Daily Write

Awe and Wonder

The beauty contained in a single leaf can evaporate all of the mind’s chatter.

Morning Altars by Day Schildkret

Awe and wonder. The way that hearing birds chirping first thing in the morning feels like a thread connecting me to every ancestor I’ve never known but whose DNA is in my body. They knew birds, I’m certain of it.

And leaves. And rain and sunshine. Some of them knew love and what it was like to give life and to keep that life going long enough to grow into their own being with the next generation of us.

When I want to know the quiet of time before too much technology and too many people, nature lets me tap into that deep history.

~

When I met my birth-mom’s ex-husband, he told me “your mom was a powerful witch. But she was afraid of it.” I can’t remember what I replied but internally I was seething. I had read her journals and spoken with her father and brother. My mother had reason to be uneasy, even afraid, of anything that might have made her life seem more outside of everyday reality than it already was. She had bipolar and from the list that I found of her medications, possibly schizophrenia as well. She was hospitalized more than once and was on disability due to her mental health issues. On some pages of her journal, she would write her name and the date and “I am here on planet earth” over and over again. How she could reconcile any “power” with her struggles to stay sane and present is beyond me.

Of course, I heard what he said through the raw newness of having read her journals recently and never having the chance to meet her; she died of pancreatic cancer eight years before I found my birth family. And there was also my own history, with my adoptive mother use dark magic against me from the time I was a child on. The word and concepts of “magic” have been deeply problematic in my life.

It has taken me a long time to not feel anger, fear, resentment at the very mention of “magic.” Even more to cross a large chasm into the understanding that magic is the simple act of being in sync with the energy that connects all beings, all existence.

~
Magic…is not some glamorous, supernatural power apart from life. It is the energies and processes of life itself. It is rooted in our connectedness with the life of the world around us, and its greatest effect is to root us and connect us even more fully.
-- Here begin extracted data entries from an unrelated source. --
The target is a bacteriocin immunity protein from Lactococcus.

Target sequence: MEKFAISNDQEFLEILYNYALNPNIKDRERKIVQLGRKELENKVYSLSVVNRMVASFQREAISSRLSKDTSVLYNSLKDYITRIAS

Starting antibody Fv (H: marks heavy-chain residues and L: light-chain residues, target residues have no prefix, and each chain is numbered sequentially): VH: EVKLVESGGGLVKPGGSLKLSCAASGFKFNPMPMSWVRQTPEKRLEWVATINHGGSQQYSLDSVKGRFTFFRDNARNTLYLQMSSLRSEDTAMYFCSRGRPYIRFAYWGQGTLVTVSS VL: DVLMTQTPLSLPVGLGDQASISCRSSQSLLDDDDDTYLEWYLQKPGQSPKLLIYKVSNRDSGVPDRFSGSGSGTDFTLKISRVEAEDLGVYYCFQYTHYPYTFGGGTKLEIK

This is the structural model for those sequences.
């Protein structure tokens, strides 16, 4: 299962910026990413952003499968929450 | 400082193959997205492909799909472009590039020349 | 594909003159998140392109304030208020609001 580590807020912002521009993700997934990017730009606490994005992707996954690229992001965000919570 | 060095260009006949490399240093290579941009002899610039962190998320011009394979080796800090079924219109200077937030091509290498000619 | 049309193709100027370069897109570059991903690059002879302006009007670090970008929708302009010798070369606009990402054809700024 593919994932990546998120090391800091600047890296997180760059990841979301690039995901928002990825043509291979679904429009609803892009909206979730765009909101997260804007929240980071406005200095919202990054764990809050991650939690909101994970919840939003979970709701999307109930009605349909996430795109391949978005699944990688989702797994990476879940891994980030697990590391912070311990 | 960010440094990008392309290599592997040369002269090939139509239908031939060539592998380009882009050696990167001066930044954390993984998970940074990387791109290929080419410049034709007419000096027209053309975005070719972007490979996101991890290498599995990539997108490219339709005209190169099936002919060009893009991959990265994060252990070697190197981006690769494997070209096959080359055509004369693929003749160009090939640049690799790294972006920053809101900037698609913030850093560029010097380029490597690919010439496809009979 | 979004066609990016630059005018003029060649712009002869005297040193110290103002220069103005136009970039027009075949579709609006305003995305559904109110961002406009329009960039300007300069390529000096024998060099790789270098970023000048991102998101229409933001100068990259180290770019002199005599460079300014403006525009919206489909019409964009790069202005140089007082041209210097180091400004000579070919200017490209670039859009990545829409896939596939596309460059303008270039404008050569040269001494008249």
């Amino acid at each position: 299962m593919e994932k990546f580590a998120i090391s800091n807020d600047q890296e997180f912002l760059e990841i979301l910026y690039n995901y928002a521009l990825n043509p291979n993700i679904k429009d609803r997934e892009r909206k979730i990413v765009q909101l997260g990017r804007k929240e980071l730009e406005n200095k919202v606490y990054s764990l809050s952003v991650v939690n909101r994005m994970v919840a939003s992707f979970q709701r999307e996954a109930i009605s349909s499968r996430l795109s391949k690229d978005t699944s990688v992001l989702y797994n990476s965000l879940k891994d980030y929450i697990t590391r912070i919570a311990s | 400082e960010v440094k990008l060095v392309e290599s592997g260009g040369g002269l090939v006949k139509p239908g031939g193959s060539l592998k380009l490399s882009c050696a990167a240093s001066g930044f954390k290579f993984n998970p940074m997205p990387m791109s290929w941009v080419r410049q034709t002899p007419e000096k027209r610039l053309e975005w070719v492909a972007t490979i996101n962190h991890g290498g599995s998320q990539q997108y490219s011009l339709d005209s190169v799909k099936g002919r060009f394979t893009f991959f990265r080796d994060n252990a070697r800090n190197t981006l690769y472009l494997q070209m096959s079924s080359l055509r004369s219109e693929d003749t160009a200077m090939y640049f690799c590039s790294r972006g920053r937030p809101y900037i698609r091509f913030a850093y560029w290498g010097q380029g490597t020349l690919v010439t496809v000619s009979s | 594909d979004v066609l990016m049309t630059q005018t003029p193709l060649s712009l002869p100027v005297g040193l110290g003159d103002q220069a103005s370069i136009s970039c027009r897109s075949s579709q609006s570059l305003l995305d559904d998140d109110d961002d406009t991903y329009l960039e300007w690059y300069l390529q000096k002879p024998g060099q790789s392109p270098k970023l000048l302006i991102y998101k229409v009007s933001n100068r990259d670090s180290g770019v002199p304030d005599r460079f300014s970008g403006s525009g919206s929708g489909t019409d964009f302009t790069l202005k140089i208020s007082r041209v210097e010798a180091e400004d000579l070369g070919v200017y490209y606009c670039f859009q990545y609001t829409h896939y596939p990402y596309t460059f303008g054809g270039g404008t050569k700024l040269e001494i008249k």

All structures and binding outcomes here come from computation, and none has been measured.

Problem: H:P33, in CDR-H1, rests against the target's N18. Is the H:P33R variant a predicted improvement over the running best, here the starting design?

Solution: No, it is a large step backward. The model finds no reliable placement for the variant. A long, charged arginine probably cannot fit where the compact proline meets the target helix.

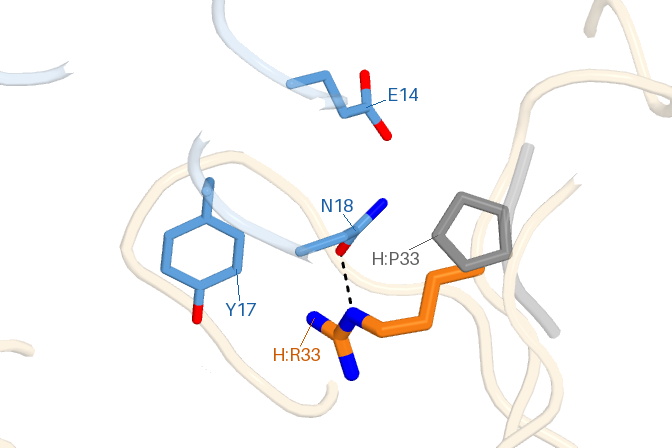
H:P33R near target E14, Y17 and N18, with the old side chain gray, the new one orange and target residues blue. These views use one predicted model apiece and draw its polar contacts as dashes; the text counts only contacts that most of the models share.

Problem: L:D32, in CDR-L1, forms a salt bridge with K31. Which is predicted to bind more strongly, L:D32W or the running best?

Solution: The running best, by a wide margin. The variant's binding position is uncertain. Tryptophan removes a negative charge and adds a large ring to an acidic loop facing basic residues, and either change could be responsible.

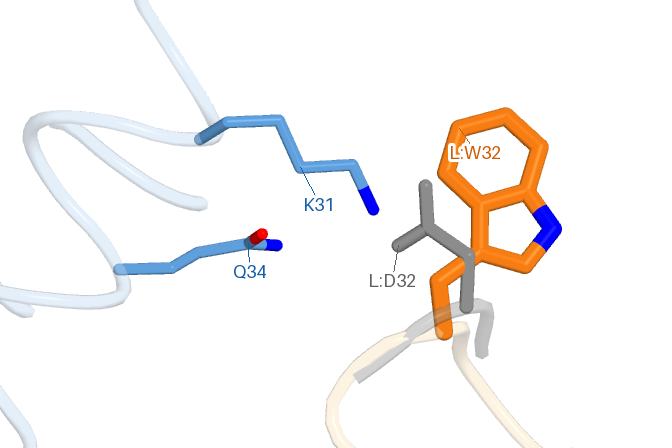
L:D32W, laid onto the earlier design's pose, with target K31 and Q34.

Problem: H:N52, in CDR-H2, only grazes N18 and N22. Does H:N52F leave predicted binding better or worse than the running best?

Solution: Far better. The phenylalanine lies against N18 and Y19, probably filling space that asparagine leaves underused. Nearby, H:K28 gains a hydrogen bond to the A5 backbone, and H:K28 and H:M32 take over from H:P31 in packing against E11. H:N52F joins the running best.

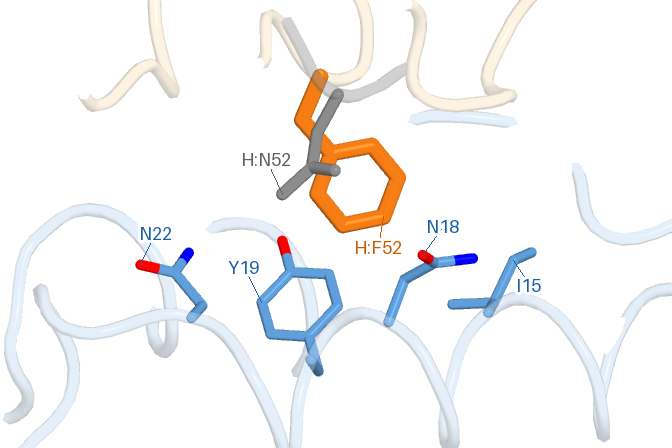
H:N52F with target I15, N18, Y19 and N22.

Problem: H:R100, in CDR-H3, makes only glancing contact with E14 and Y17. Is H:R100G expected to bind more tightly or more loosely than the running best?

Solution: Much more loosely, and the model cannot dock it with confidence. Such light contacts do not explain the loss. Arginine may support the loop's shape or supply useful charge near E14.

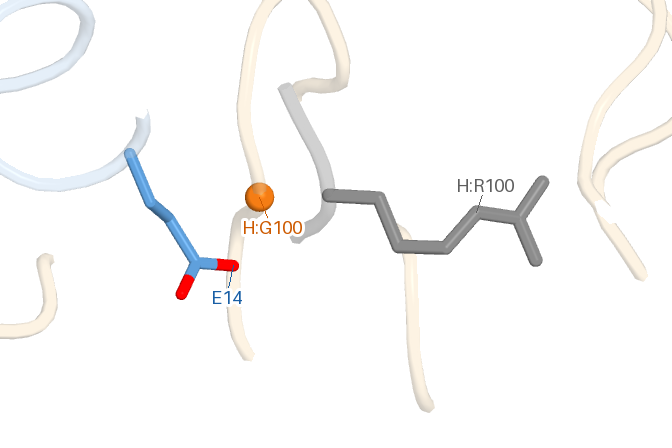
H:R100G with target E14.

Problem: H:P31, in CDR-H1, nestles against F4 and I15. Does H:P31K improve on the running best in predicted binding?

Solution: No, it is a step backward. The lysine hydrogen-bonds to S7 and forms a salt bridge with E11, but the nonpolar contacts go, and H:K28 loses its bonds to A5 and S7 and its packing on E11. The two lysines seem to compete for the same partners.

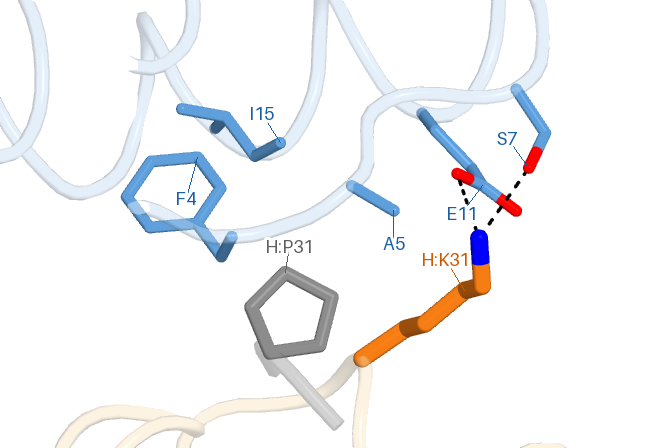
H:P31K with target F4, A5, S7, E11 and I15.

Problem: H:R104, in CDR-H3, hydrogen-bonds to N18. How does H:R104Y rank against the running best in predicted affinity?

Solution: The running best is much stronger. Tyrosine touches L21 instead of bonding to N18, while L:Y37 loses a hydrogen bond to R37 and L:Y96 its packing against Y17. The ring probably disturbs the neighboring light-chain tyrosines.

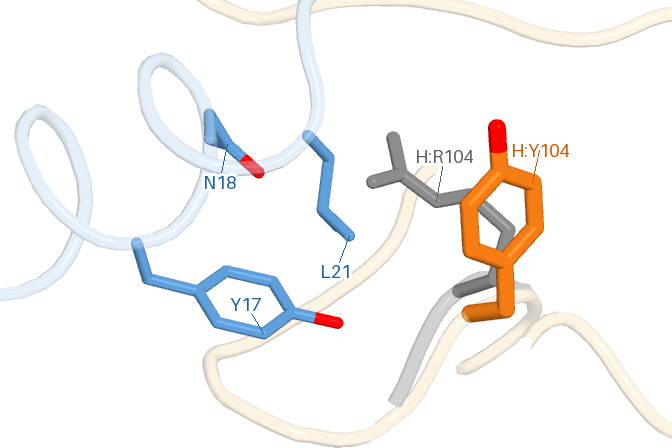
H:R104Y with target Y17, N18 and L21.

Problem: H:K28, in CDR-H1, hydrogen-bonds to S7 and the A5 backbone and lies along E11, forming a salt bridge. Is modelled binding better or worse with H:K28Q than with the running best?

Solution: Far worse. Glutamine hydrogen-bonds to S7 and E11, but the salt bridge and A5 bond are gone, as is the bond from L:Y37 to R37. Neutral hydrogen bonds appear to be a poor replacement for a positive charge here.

In fact, one could say that magic is the expression of our connectedness.

~ From the introduction to The Druid Magic Handbook by John Michael Greer
(Who is the author of the introduction?)

Only by turning to nature and understanding beauty as a way to find quiet as well as a way into magic could I finally heal through my way into seeing magic as something different than a struggle with mental illness or something used as a way of wielding power that perhaps should not be wielded. In order to better understand magic, I needed to awaken what Abraham Joshua Heschel called radical amazement.

I don’t know how Rabbi Heschel would feel about the use of the concept of magic in the same sentence as his name but his approach to God is also my approach to nature. And since nature is my church and my way of knowing that magic is nothing more than a way of being connected, then I like to think of Heschel and me as kindred spirits, whether or not he would agree with my assessment.

In his book God in Search of Man: A Philosophy of Judaism, the good Rabbi also said:

Mankind will not perish for want of information; but only for want of appreciation. The beginning of our happiness lies in the understanding that life without wonder is not worth living. What we lack is not a will to believe but a will to wonder.

Abraham Joshua Heschel

And this too is the foundation of magic, of nature, of spirit. A will to wonder. Or to paraphrase Rumi, to replace our cleverness with an awe and curiosity that can be called bewilderment.